The rhetoric for which I have been hearing is that Grin’s monetary policy was designed as such that it discourages saving in grin, and encourages spending (rapidly in its infant years). This results in a fairer distribution of coin. I’d like to investigate this claim.
Due to early high-inflation and no expected tapering of such linear emissions, purchasing the coin early-on is a fools game, unless the price reflects a projected future price that is within speculative reason for it’s future market cap. Here is some napkin math which shows a 5 year projection at which the market cap of 1 Billion USD (Roughly the same market cap of Monero after 5 years of it’s existence):
supply = 60 * 60 * 24 * 365 * 5 = 157,680,000 unit price = 1,000,000,000 USD / supply = 6.341958396752918 = 6.34 USD (rounded)
If it’s considered reasonable speculation that Grin will ever reach such a $1B market cap 5 years out, then we see that the return would have to be significant enough for a 5 year investment. At current prices of $1, this puts it at a 500% ROI. There are better investments to be made than this.
Take Monero’s investment performance as an example. At 276 days after Monero’s launch (it’s been 276 days since Grin’s launch), Monero’s price was roughly 0.24 USD. Less then five years later (today) price stands at roughly 57 USD. That’s a 23,650% ROI; 47x greater than Grin’s projected performance using Monero’s track record. If there is a metric unaccounted for in the projection, the factor would be 47; pretty large.
All this is to say that current unit prices for grin are high considering, and it shows an extremely optimistic market for future prices of Grin. But then again, the monetary policy was designed to discourage early purchases if I’m not mistaken.
So then, how will the coin be distributed if not through the means of purchase? I can only think of two scenarios: 1) a faucet. 2) Mining. Does the first option exist? If so I’d like to see how well the faucet it doing at distribution. I’m going to shelve the first option, and consider the second option, Mining.
Mining has always been a theoretically good means by which coin distribution can happen.

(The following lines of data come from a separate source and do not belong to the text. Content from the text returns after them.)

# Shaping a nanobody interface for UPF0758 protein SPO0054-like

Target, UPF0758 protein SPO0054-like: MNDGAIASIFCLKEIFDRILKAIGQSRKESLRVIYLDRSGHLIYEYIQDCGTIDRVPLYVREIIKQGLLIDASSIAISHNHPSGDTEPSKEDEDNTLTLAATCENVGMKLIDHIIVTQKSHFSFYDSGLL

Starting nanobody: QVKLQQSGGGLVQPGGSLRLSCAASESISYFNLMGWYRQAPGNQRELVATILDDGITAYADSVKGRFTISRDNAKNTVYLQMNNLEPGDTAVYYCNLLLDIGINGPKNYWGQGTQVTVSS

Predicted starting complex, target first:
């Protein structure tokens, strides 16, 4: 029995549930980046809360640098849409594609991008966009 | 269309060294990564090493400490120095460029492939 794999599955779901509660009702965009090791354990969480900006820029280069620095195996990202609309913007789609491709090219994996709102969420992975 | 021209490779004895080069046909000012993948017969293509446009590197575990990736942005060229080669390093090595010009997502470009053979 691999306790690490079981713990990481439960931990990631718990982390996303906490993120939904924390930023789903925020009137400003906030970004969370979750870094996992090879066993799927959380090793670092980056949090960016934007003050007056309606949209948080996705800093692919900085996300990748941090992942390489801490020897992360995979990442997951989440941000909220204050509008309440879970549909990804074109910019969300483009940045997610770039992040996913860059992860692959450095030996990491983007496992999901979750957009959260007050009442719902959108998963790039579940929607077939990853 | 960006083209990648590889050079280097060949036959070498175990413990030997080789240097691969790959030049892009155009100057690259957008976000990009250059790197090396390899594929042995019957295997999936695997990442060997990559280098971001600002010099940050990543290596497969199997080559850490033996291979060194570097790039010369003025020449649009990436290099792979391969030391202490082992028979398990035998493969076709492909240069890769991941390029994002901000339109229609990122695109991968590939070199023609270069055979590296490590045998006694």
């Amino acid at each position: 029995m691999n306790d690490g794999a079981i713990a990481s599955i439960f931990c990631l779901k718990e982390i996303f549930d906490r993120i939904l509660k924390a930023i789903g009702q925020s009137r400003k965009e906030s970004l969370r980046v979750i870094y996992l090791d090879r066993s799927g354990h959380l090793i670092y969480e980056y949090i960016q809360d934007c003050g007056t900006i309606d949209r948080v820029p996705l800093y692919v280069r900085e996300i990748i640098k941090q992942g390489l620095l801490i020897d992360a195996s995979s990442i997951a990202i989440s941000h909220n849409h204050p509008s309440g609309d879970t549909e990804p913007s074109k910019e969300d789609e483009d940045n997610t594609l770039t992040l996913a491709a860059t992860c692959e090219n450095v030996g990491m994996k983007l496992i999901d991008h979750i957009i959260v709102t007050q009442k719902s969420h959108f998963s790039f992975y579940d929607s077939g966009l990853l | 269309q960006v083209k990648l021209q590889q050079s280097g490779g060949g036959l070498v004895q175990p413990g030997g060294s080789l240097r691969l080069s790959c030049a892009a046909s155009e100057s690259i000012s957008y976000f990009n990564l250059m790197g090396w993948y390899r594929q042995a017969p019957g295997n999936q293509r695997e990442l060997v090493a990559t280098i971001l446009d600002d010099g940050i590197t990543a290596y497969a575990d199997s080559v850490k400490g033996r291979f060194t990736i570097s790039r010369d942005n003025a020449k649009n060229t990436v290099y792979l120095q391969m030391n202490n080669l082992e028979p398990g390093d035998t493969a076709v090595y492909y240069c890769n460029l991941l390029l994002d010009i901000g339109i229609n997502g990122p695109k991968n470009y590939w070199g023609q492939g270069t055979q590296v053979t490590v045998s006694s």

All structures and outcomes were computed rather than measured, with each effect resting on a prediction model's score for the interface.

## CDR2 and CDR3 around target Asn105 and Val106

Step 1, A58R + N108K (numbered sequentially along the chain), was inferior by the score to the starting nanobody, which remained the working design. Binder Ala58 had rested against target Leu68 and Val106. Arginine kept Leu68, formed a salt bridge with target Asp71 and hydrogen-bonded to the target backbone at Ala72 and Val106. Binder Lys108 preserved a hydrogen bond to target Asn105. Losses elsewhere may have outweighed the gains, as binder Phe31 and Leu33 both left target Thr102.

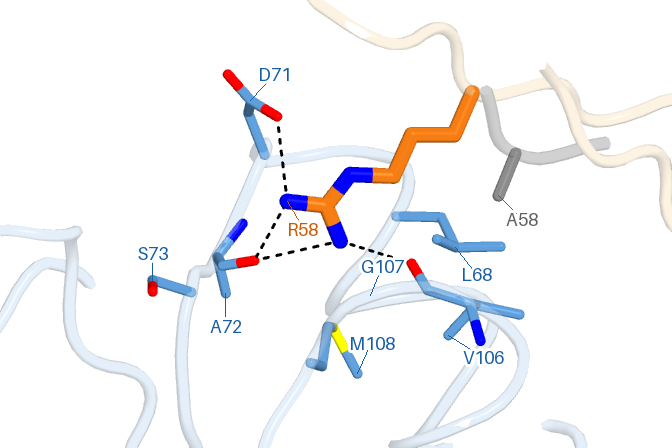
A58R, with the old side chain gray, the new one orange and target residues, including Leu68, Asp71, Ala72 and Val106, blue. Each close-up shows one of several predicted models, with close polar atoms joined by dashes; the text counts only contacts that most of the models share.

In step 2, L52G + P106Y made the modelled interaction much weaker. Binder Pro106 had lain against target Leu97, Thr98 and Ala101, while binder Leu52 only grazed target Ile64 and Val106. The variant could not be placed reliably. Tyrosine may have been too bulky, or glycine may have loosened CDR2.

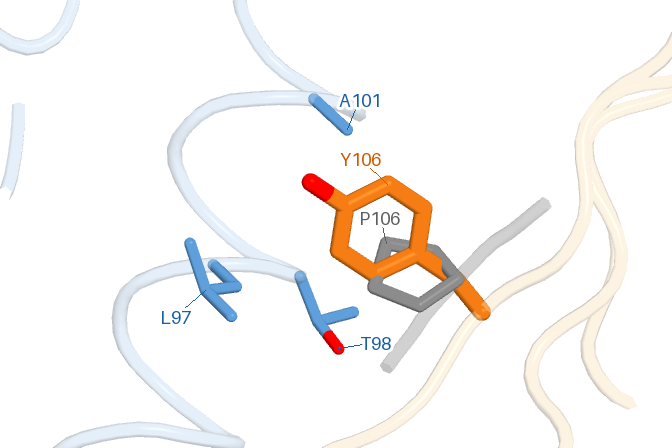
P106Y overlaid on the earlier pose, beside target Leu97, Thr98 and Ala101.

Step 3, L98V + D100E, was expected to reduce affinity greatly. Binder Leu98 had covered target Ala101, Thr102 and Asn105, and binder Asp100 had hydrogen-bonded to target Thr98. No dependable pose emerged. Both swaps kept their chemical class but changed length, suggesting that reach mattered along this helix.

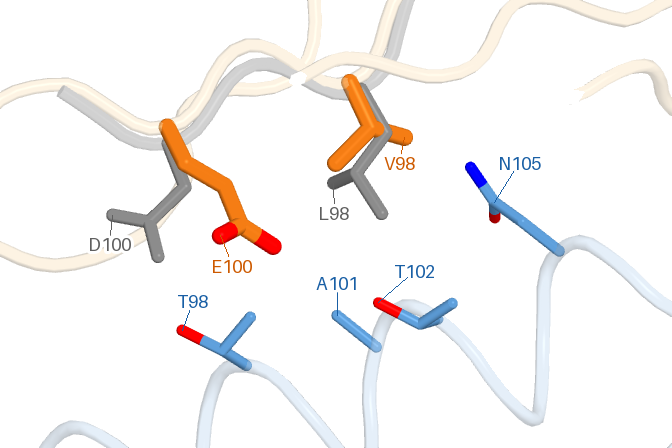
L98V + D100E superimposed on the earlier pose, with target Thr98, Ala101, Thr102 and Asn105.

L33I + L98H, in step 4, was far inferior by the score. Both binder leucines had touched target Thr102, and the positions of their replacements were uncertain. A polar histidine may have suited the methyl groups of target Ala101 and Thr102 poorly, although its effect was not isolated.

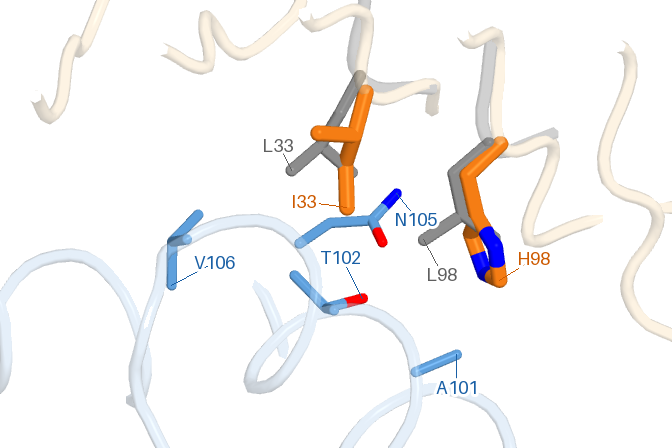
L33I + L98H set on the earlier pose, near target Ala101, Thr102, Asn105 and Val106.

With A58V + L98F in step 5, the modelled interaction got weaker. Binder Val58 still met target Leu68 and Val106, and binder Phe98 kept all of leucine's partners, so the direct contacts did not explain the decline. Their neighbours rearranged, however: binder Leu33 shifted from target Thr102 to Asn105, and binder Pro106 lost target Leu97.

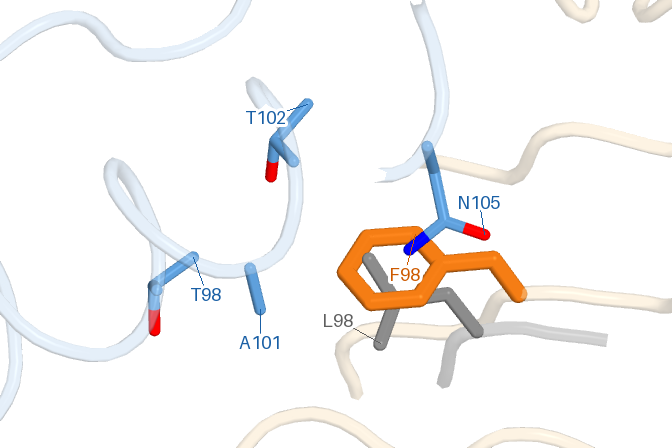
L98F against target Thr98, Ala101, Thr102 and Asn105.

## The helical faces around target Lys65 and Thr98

Ideally, we would want early adopters to mine coins at a relatively low cost rather than purchase them. These early minted units would then be priced cheaply and used by early participants. However, this would require that mining is more accessible both technically and economically. Mining is inherently technical, and therefore difficult to be made accessible to all eager early adopters. The technical knowledge requirements do not lend themselves to “fair” distribution in the sense of the word. It is also economically hard for early adopters when computational resources are monopolized by an existing industry. The economical aspect hinders fairness when market prices satisfy an existing established industry. Unless price was to drop to levels that disincentivizes mining for profit, mining remains a non-equalizing endeavor.
Let me take a moment to hypothesize a lower unit price (say $0.01). Given a lower unit price, both mining and purchases become feasible means for which the coin can be distributed fairly. Mining would be accessible to the technical hobbyist who wish to be early adopters as they would not need to compete in on a business level. Miners would need to be in it for a long-term play and they’d need to be willing to sell their emissions at a wash. Also, purchasing would be an accessible form of distribution as well, as there wouldn’t be much downward selling pressure from mining as miners would not be in it for short-term profit. In other words, purchasing would have less risks. This ideal scenario of a fair distribution only lends itself to be possible given cheaper unit prices.
What is not hypothetical and what we indeed observe is a peak unit price continually falling. I believe this is the market correcting from hype to a unit price which reflects current inflation rates. However, this means that distribution of coins have not been fair in either means (purchase or mining). Miners have been profiting from investors, and investors have been losing on their investments. The only purchasers able to take a negative ROI in the short-term for a much longer-term ROI are investors with significant capital which is can be locked up for a good amount of time. This doesn’t appear to be ideal for fair distribution.
Side note, not outside of the realm of conspiracy: miners would be incentivized to purchase their own emissions in a wash in order to prop prices and discourage equal distribution. This will mean that it could be that miners are the ones accumulating the majority of the coin in its early days of distribution at a relatively low cost to them.
For the sake of “fair distribution”, one would hope price falls more quickly in order to give an opportunity for fair distribution. (opinion)
In conclusion, the I argument that a monetary policy that discourages early purchases through high inflation as a means of manifesting fair distribution is overlooking a scenario where existing market monopolies (miners and wealthy investors) could still manipulate such a monetary policy to their advantage. It seems as though the free market price is the determining factor of fair distribution.